2025 ICD-10-CM code E10.39

Type 1 diabetes mellitus with other diabetic ophthalmic complication. This code is used for ophthalmic complications not otherwise specified.

It is essential to use additional codes to specify the exact nature of the ophthalmic complication when known. If the specific complication is documented, the corresponding code should be used instead of E10.39.

Medical necessity for the use of this code is established when the ophthalmic complication is clearly documented as being related to the patient's Type 1 diabetes.Documentation should support the need for diagnostic testing or treatment.

Clinicians should document the specific ophthalmic complication(s) present in patients with Type 1 diabetes.Diagnosis is based on history, physical examination, and diagnostic tests such as ophthalmoscopy, tonometry, and others. Treatment may include laser photocoagulation, vitrectomy, surgery, and medications.

IMPORTANT:Use additional codes to identify specific manifestations, such as diabetic glaucoma (H40-H42).
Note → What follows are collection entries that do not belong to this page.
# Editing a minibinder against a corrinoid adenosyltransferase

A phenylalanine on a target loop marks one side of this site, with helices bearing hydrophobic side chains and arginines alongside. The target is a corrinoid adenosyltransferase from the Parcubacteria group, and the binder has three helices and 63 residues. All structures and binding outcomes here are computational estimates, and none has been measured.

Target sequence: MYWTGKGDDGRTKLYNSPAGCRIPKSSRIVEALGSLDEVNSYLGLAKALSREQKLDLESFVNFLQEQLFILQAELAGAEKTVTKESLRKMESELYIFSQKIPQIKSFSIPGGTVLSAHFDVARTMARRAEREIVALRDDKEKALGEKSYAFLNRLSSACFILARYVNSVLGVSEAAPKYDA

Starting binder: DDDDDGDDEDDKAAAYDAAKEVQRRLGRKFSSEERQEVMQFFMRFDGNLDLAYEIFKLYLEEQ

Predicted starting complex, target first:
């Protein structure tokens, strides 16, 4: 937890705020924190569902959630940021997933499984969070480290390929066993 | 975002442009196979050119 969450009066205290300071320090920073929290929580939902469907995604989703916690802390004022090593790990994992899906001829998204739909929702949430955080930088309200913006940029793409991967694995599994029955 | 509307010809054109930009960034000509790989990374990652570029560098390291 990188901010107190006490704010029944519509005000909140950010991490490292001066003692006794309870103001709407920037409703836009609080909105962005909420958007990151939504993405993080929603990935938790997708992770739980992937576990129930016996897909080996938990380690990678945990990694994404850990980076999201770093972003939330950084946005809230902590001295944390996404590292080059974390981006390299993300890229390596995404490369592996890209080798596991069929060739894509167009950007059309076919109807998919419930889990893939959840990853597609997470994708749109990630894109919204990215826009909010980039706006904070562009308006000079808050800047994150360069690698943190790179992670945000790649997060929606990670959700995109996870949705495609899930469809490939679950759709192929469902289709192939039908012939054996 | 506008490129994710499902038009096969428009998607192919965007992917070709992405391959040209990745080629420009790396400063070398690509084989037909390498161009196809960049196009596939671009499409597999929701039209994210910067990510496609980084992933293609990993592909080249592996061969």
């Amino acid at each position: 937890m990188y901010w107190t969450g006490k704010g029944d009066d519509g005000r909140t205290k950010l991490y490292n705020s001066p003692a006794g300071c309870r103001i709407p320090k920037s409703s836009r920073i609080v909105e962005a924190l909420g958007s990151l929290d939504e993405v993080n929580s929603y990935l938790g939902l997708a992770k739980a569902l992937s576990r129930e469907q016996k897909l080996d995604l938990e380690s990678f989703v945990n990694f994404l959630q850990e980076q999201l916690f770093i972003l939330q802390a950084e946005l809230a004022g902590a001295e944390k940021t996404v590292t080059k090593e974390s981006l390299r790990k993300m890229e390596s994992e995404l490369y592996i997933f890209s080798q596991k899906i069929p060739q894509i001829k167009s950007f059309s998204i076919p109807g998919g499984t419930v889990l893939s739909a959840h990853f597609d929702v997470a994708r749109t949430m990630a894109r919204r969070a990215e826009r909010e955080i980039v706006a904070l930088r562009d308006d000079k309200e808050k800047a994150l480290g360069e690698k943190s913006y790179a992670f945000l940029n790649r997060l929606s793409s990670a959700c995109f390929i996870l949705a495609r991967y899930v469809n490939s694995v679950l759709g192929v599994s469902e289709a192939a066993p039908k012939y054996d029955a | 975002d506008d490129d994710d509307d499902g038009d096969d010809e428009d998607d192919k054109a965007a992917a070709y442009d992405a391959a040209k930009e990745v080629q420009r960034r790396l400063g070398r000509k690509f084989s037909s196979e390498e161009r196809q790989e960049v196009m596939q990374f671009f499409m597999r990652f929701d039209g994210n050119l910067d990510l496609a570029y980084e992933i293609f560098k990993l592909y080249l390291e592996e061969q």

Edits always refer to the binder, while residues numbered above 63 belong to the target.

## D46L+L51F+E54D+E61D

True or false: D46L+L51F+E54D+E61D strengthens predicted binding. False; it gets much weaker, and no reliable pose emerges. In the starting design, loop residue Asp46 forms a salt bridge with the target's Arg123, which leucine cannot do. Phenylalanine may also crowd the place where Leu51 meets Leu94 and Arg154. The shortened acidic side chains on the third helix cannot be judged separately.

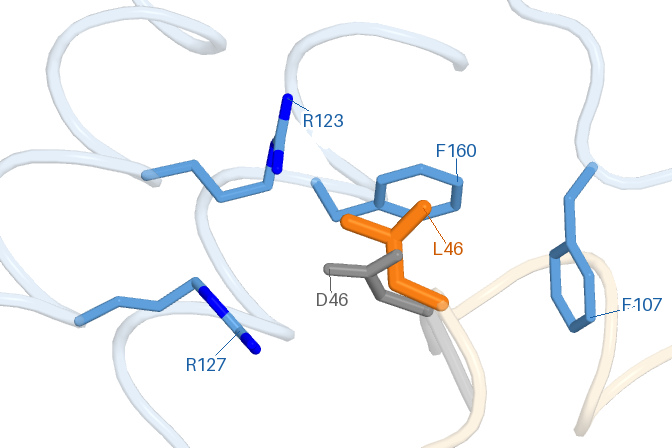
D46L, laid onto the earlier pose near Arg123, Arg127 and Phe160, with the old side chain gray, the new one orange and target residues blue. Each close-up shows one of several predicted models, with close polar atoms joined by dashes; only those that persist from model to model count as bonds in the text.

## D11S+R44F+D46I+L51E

In simple words: This code is used when someone with Type 1 diabetes has eye problems related to their diabetes, but those problems aren't covered by a more specific code.Type 1 diabetes can cause eye damage because the body doesn't make enough insulin to control blood sugar.

Type 1 diabetes mellitus with other diabetic ophthalmic complications refers to eye disease resulting from type 1 diabetes.It encompasses a range of eye conditions that aren't specifically represented by other codes within the E10.3 category. Type 1 diabetes is a chronic autoimmune disease where the pancreas doesn't produce enough insulin, leading to high blood glucose levels that can damage the eyes.

Example 1: A patient with Type 1 diabetes presents with blurred vision and floaters but does not have retinopathy, cataracts or macular edema. After examination, the ophthalmologist diagnoses vitreous hemorrhage as the cause of the symptoms., A patient with Type 1 diabetes has recurrent corneal erosions and persistent dry eye, which are documented as being related to their diabetic condition. These conditions are not captured by other more specific codes., A patient with long-standing Type 1 diabetes presents with diplopia and ptosis. Examination reveals cranial nerve palsy affecting extraocular muscles, deemed to be a result of microvascular complications from the diabetes.

Documentation should clearly specify the type of diabetes (Type 1) and the specific ophthalmic complications observed. Any associated symptoms, diagnostic test results, and treatment plans should also be documented.